It Pays for the Extractives Industry to Consider Social Benefits

“There’s something like $25 billion worth of mining projects tied up or stopped by local communities’ opposition to extractive activities,” Mark Cutifani, chief executive officer of Anglo American Plc, said in recent a Bloomberg interview. This represents 31% of new investments in the entire mining industry in 2015 – investments that cannot make a profit for companies or support long term mining communities.

Traditionally, companies in the extractive sector have taken a band-aid approach to community relations in order to secure a “social license to operate;” the company builds a soccer field, a school, or a hospital and this allows for a temporary “rest” among local community members. However, as FSG’s research has shown, these efforts do not build a lasting positive relationship between companies and communities, and tensions resume on a regular basis.

For the Las Bambas copper project in Peru, Glencore built “six-bedroom houses, a bull ring and a soccer pitch atop a 4000-meter (13,000-foot) mountain” to secure their “social license to operate.” Yet, because of the way mining companies and communities have usually operated, it is almost certain that these costly requests will continue to come from surrounding communities for the duration of the project, which can last for decades.

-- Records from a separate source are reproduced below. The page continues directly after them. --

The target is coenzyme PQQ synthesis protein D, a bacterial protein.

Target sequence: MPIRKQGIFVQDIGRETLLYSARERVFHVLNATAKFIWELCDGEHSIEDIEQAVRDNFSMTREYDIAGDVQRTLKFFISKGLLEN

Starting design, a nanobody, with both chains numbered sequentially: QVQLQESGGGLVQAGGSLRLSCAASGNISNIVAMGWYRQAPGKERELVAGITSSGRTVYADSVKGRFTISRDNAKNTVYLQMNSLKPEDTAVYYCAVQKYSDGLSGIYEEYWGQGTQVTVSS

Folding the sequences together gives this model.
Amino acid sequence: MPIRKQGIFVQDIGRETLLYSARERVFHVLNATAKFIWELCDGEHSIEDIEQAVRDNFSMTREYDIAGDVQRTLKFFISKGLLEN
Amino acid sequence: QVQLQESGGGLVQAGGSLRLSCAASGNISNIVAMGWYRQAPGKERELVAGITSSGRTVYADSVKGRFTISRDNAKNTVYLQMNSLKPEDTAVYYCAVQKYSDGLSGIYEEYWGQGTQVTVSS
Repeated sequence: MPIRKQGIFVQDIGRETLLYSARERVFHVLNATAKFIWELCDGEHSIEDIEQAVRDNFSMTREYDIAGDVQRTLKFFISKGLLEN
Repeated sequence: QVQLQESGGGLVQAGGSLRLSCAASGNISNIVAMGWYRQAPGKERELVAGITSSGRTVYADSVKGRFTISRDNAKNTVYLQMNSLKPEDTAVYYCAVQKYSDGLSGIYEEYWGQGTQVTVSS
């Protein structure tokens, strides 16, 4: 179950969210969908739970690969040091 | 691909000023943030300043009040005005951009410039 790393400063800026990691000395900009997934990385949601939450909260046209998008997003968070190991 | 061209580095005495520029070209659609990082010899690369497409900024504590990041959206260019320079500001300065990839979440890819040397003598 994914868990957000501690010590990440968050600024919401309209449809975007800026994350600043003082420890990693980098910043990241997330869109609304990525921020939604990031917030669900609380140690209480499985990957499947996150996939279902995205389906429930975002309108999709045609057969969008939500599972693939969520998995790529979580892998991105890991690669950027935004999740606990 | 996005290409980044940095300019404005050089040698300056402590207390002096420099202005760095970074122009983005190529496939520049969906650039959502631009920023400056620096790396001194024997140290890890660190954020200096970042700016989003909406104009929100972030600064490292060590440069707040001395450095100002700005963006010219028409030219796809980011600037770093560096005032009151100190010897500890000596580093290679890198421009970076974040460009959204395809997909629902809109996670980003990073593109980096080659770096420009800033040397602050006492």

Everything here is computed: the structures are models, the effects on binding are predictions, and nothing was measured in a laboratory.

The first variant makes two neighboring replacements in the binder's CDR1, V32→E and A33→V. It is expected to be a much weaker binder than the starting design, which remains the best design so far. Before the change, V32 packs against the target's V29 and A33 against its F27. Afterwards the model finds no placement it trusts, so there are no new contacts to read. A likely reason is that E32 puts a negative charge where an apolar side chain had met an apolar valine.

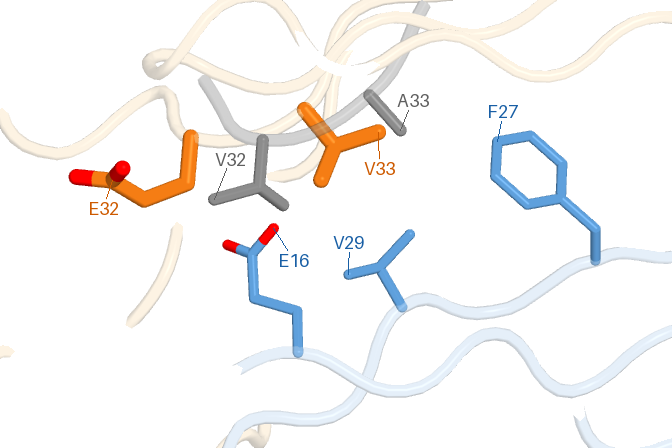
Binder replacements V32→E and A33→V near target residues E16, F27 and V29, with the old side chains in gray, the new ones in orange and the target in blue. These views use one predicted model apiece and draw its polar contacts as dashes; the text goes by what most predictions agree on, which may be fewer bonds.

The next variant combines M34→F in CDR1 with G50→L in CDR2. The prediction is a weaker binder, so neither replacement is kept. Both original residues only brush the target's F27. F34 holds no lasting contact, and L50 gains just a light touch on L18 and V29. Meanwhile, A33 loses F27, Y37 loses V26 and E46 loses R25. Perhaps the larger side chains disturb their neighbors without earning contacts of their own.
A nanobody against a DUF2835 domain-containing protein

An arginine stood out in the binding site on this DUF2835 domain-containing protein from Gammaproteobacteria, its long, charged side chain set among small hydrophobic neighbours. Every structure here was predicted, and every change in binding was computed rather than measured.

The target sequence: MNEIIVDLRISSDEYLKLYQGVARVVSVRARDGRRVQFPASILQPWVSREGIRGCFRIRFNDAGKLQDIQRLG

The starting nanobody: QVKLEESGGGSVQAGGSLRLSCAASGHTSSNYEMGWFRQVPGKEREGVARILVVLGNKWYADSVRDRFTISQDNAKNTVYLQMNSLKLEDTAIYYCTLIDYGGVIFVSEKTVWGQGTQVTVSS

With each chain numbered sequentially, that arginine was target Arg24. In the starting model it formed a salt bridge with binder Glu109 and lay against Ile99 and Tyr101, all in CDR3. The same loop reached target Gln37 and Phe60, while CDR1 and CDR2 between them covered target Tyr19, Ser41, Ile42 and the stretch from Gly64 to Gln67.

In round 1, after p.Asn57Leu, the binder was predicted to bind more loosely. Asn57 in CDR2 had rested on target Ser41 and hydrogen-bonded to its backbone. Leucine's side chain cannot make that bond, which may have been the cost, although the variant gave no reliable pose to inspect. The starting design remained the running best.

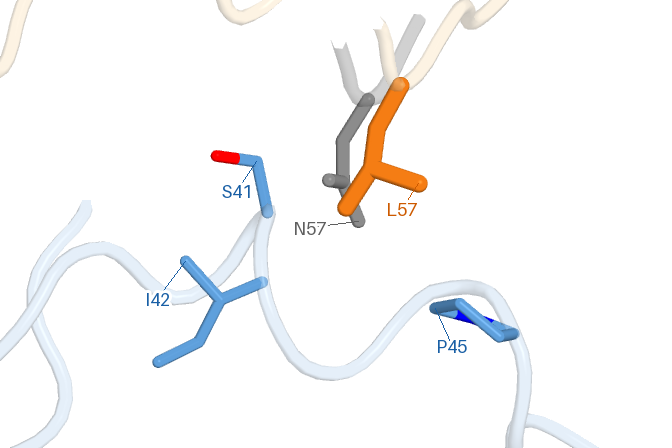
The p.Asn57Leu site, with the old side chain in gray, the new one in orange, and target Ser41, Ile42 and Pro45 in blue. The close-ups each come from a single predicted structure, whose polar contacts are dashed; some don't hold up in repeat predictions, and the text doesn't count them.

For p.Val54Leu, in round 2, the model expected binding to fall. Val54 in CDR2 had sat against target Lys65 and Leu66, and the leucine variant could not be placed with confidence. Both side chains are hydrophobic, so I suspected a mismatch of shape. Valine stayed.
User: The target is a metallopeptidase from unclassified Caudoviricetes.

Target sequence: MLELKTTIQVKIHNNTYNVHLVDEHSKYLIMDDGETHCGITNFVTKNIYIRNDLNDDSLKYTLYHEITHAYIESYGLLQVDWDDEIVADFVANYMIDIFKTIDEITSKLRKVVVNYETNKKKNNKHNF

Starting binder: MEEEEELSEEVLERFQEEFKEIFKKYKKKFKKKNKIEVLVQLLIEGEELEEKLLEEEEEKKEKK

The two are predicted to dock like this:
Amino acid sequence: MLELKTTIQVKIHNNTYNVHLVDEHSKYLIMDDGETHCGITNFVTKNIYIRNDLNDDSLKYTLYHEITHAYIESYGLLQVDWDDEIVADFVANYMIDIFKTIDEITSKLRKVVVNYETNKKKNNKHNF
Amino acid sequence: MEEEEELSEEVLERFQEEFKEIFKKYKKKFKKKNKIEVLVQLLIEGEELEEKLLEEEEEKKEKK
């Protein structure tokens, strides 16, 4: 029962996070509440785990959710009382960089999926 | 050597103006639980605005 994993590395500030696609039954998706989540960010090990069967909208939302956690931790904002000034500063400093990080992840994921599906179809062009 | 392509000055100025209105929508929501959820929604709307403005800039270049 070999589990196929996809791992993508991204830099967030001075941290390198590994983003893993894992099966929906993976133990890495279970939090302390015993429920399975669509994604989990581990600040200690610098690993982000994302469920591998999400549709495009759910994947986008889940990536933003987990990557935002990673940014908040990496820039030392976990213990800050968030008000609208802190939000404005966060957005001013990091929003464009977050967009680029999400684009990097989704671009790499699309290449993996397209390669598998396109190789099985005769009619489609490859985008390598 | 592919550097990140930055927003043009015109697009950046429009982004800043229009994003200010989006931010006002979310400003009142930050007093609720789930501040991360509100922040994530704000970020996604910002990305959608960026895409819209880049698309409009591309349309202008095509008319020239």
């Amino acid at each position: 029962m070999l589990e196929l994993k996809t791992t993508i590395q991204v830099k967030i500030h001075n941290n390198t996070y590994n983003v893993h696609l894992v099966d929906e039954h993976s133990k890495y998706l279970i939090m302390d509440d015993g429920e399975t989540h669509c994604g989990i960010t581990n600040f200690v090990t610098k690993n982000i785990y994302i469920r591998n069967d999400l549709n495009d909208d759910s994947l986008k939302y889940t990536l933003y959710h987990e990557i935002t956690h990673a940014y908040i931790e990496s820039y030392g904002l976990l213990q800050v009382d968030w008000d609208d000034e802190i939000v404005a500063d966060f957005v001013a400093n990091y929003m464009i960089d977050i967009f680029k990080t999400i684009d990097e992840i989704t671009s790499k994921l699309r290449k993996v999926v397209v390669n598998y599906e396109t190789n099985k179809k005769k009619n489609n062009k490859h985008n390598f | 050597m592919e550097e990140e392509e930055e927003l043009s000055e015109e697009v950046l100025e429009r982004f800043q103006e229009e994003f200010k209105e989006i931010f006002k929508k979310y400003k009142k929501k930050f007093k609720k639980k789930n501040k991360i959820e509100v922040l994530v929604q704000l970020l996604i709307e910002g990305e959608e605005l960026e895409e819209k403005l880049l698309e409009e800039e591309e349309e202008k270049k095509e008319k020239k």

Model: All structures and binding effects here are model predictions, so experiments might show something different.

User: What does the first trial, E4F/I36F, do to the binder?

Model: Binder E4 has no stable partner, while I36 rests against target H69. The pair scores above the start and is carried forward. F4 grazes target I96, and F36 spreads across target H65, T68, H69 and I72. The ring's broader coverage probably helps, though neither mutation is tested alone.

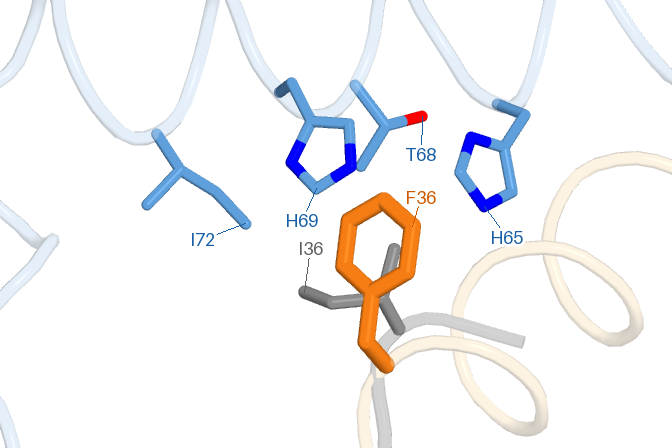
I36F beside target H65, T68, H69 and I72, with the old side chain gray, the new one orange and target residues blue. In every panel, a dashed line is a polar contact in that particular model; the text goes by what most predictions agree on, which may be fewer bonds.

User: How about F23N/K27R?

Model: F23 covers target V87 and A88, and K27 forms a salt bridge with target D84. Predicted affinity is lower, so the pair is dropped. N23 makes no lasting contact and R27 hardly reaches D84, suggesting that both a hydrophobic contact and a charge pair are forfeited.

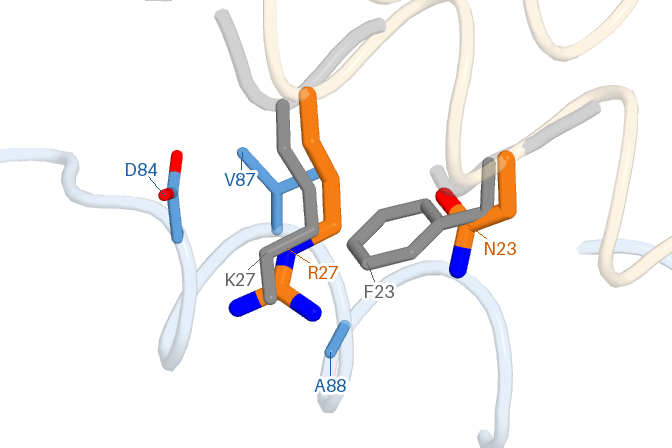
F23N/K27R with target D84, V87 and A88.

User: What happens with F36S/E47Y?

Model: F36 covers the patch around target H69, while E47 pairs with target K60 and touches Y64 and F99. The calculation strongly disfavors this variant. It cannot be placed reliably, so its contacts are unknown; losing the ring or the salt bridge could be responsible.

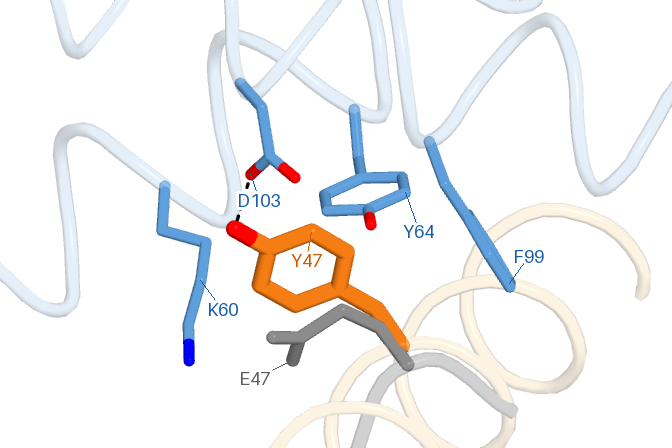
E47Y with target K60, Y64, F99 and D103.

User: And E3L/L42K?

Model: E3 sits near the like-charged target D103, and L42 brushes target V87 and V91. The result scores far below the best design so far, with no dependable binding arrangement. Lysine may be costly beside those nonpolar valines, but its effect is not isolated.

To change the conversation between corporations and communities, FSG helped develop a management principle called shared value, which seeks opportunities for business growth while solving social problems. These opportunities could decrease the company’s costs of operation, increase revenue or enhance productivity while addressing social problems, such as environmental degradation, youth unemployment or certain health issues.

There are typically 3 types of activities that can be described as shared value:

  1. Reconceiving products and markets. Consider Pacific Rubiales that is recycling water used in oil extraction process for agricultural purposes. The company estimates that it will save about $400M over the lifetime of the project and will create approximately 2000 jobs.
  2. Redefining productivity in value chains. BHP Billiton has invested in building capabilities among local suppliers, estimating the gains to $121M by leveraging this new source of labor. As for local suppliers, they have earned an estimated $400M and employ 5000 people.
  3. Creating an environment that supports the business. AngloGold Ashanti focused on reducing the incidence of malaria in the local community, dramatically reducing the number of employees taking sick leave from 7500 to 90 per month. As a society, the burden of the disease dropped 72% over two years.

As FSG recommends in its report on shared value in the extractive industry, these companies have been able to successfully lead shared value strategies through 4 key factors:

  1. Taking a long term view rather than a quick fix approach, both to solve social issues and generate business opportunities.
  2. Demonstrating leadership within the company by defining a shared value strategy, changing the organizational mindset and motivating talent.
  3. Measuring each opportunity, accounting for the full costs and benefits throughout the lifecycle of an initiative.
  4. Collaborating with stakeholders – including communities and government leaders based on shared goals.

As long as companies think about local communities solely in terms of costs and risks, they will continue to be trapped in a spiral of short-term responses to long-term issues. But as examples from the industry illustrate, companies and communities can benefit when they change their mindset and see social issues as a business opportunity. The potential payoff of shared value opportunities for the extractive industry is invaluable.